第42章(第3/4页)

祝明璃既然当家,那么她照看的小娘子便不应有这些不正确的认知:“而且你想想,不仅是你,这世间所有的女子都和你一样,感知你的困顿痛楚,明白你的不便忧惧。你刚才不解明明你此前对我无礼,我却依旧细心对你,不正是因我亦经历过此刻吗?”

沈令姝呆呆地望着她,眼眶泛红,眨眼间蓄满泪水。

她总觉得阿娘离开后,世间便是空落落的,哪怕是阿兄也在痛楚不已,他们也算不上亲密无间。她好似孤舟飘零,世上无有依凭。如今叔母却告诉她,原来她天生便与许多人有着自然而隐秘的连线。

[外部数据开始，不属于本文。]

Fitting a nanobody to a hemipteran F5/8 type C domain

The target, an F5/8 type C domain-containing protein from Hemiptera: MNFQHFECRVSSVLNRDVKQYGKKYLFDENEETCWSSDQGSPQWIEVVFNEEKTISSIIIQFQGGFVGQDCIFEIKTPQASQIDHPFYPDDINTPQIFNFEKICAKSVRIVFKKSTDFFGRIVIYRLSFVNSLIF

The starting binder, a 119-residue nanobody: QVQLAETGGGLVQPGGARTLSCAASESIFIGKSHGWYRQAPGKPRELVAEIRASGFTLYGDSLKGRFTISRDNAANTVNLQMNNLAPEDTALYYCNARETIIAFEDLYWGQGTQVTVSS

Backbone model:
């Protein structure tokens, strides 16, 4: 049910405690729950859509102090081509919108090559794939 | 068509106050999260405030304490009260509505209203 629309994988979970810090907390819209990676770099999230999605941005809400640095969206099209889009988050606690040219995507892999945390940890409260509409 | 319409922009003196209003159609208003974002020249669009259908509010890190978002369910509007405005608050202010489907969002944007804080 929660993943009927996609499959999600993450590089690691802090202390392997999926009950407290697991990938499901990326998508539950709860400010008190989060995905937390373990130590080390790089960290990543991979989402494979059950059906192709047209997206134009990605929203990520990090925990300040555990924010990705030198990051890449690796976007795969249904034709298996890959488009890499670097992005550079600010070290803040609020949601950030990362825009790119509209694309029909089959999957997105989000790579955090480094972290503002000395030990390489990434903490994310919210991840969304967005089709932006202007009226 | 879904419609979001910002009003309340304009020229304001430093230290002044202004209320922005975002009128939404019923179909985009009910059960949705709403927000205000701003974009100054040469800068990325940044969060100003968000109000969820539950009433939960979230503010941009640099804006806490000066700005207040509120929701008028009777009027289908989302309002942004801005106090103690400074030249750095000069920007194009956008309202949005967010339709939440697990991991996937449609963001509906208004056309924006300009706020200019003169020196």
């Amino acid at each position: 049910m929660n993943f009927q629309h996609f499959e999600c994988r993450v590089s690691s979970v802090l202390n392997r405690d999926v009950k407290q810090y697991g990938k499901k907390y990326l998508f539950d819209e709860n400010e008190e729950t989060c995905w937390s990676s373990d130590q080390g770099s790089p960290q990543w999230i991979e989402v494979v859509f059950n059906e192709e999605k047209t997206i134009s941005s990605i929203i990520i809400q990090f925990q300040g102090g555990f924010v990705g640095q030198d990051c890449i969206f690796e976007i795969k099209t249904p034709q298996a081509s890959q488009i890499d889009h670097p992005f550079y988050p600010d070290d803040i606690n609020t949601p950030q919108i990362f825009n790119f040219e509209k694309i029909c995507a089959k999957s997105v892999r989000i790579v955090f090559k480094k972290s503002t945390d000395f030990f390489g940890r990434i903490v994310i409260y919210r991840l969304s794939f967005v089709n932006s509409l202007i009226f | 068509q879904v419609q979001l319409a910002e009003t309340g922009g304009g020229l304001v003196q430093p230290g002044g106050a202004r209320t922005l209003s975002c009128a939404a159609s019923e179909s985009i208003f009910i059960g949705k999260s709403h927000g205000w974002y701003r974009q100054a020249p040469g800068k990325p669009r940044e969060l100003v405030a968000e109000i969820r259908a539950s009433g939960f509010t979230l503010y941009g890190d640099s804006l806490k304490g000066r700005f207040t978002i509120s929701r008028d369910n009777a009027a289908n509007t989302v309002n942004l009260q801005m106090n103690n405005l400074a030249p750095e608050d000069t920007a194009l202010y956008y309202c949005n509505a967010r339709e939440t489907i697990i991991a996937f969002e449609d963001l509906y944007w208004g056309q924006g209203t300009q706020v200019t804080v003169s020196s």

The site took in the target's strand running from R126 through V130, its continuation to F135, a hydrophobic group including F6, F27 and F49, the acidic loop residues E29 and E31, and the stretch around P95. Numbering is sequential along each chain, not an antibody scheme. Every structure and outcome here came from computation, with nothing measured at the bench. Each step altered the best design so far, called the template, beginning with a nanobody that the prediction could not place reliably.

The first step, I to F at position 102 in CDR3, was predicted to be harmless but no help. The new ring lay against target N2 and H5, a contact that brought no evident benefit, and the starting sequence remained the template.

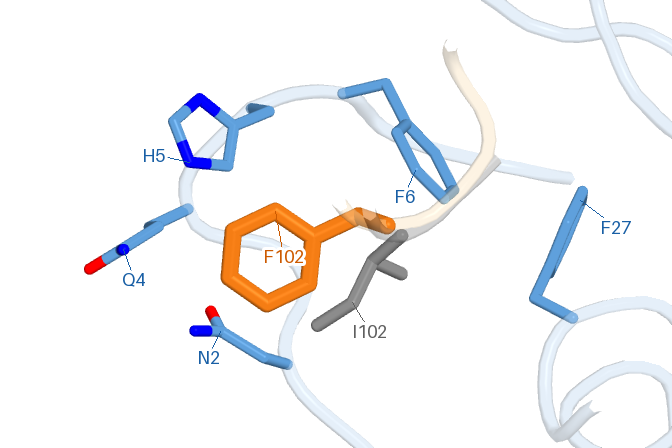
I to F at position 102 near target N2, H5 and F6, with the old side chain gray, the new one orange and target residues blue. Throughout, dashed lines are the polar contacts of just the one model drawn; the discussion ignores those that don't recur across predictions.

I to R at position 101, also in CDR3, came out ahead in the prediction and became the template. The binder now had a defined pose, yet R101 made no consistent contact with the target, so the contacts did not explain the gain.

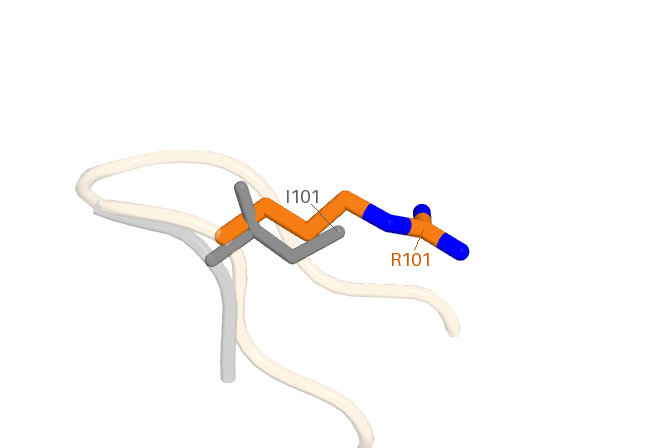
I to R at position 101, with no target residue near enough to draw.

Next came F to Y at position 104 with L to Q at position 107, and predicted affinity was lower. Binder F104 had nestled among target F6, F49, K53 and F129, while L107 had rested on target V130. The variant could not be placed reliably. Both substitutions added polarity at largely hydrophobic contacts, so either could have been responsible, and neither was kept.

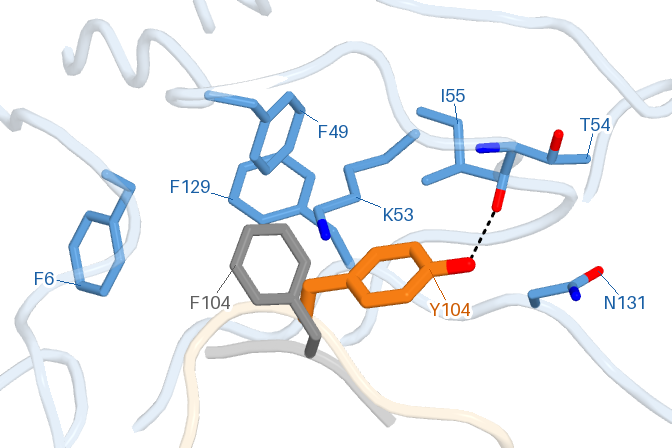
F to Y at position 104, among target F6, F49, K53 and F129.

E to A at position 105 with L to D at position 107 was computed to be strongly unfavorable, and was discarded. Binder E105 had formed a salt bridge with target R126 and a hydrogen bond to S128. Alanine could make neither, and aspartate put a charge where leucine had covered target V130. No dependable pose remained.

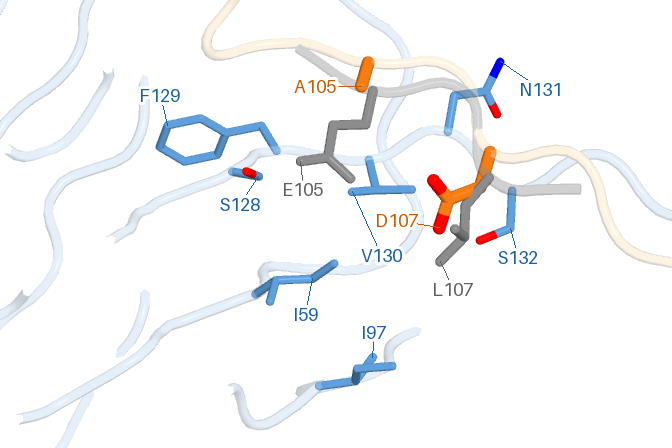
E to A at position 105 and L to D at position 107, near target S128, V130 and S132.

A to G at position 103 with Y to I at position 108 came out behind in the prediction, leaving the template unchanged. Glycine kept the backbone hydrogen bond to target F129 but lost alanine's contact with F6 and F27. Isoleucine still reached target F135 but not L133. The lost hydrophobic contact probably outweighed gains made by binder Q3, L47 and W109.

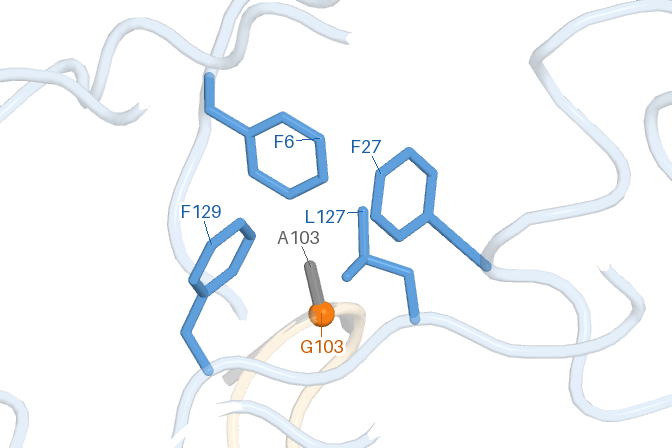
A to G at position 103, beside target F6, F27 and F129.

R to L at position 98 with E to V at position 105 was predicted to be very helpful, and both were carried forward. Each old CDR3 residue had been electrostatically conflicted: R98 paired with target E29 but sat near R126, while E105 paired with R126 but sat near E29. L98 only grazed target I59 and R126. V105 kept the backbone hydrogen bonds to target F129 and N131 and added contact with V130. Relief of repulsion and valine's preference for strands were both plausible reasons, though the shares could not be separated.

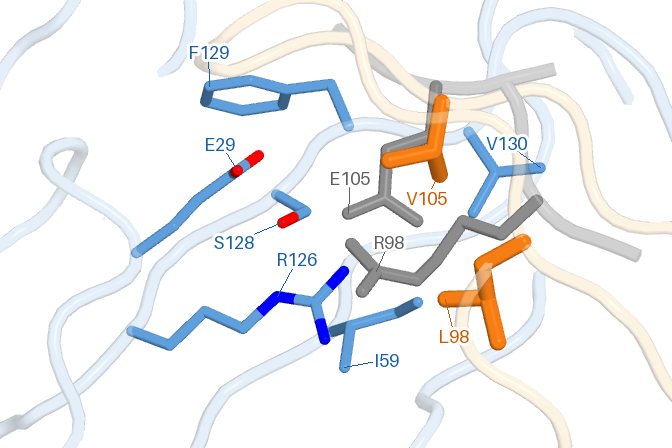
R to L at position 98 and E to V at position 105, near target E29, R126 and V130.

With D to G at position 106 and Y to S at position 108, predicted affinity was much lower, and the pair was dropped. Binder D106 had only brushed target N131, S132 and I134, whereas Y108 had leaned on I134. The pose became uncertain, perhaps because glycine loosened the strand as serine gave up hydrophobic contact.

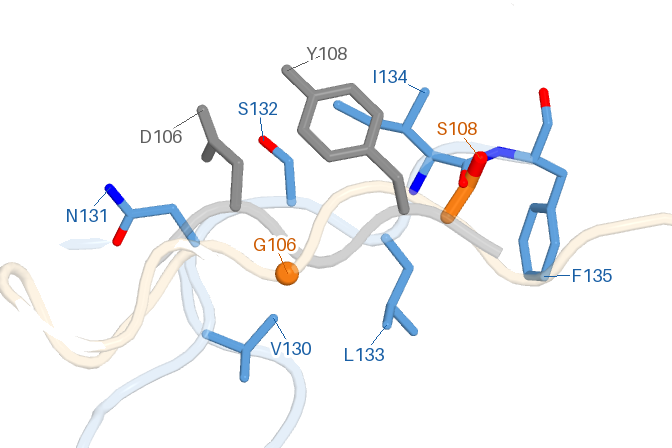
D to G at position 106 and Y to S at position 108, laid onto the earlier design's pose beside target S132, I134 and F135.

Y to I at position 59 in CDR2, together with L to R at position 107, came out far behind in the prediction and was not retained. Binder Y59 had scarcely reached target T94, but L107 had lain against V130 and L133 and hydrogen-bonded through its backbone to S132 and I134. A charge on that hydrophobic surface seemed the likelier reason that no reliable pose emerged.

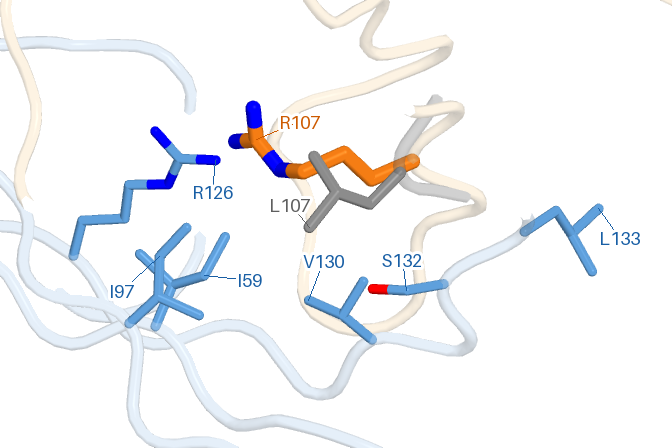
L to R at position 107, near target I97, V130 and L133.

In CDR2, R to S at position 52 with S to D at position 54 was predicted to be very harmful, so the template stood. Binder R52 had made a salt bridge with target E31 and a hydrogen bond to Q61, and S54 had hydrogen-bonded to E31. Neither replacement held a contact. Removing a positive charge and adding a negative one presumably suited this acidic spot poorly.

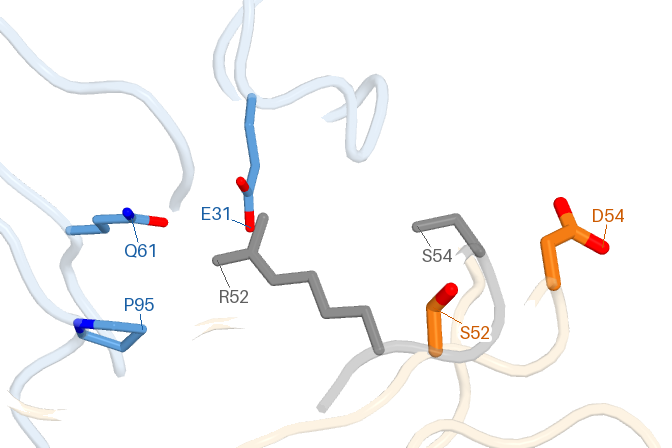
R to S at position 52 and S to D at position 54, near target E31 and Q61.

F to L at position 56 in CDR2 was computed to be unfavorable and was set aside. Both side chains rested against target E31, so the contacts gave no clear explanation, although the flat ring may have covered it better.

祝明璃也没想到两三句话又把小娘子惹哭了,生理期果然是脆弱。正想安慰几句,另一旁的沈令仪忽然抽搭了几下,猛地泪如雨下。

祝明璃傻眼了。

沈令仪解释道:“我、我只是想阿娘了。”叔母这般温柔洞达,是她想象中阿娘还在会有的场景。沈令仪一时哭得喘不上气来。

祝明璃没想到科普小课堂以此起彼伏的哭声结尾,轻拍沈令仪后背,她便顺势挪过来,钻进了祝明璃的怀里。

早就想这么做了,今日总算找到机会。

于是祝明璃就只好抱着她任她发泄,直到两个人都收住了,热奶茶也来了。

祝明璃松口气:“好了,都去净面吧,泪水渍久了,脸皮会疼的。”

二人哭完,神智回笼,多少有些难为情,连忙点头。

祝明璃也没有给出过多的柔情,她到院里把婢子婆子唤过来,仔细交代了一番。虽然她说二房需要整治,但一直没找到切入点,再加上这些人见风使舵老实很多,不再偷懒耍滑,她便没有插手。

如今多交代几句,无非是让他们上上心:“有事不去打扰老夫人是对的,但也要往我院儿里禀报,焦尾、绿绮若是不在,院里的其他婢子也可。我知晓四娘性子独,不喜你们近身,但你们平日里也应多留心一点。”

她看着二房夫人当年的陪嫁婢子和幼时带她的婆子,她们在二房地位颇高:“你们看着她长大,也算半个长辈,多少有些情谊吧?”和大房曾帮忙主持中馈的婆子比,这边的可要显得无情多了。

婆子们连称不敢,哗啦啦跪了一地。

祝明璃道:“起来吧,日后不要三天两头提起二夫人,拿她做挡箭牌,反反复复勾起他们伤心事。你们是真伤心还是以此躲懒我不知,但人心都是肉长的,何苦作践失去双亲孩儿的心?”

几人本要起身,听这么一说,又跪了回去。

本以为二房双子无礼不驯,主母才不想理会他们,乐得看他们笑话,没想到主母竟一直知晓二房情形,果真是个厉害的主儿。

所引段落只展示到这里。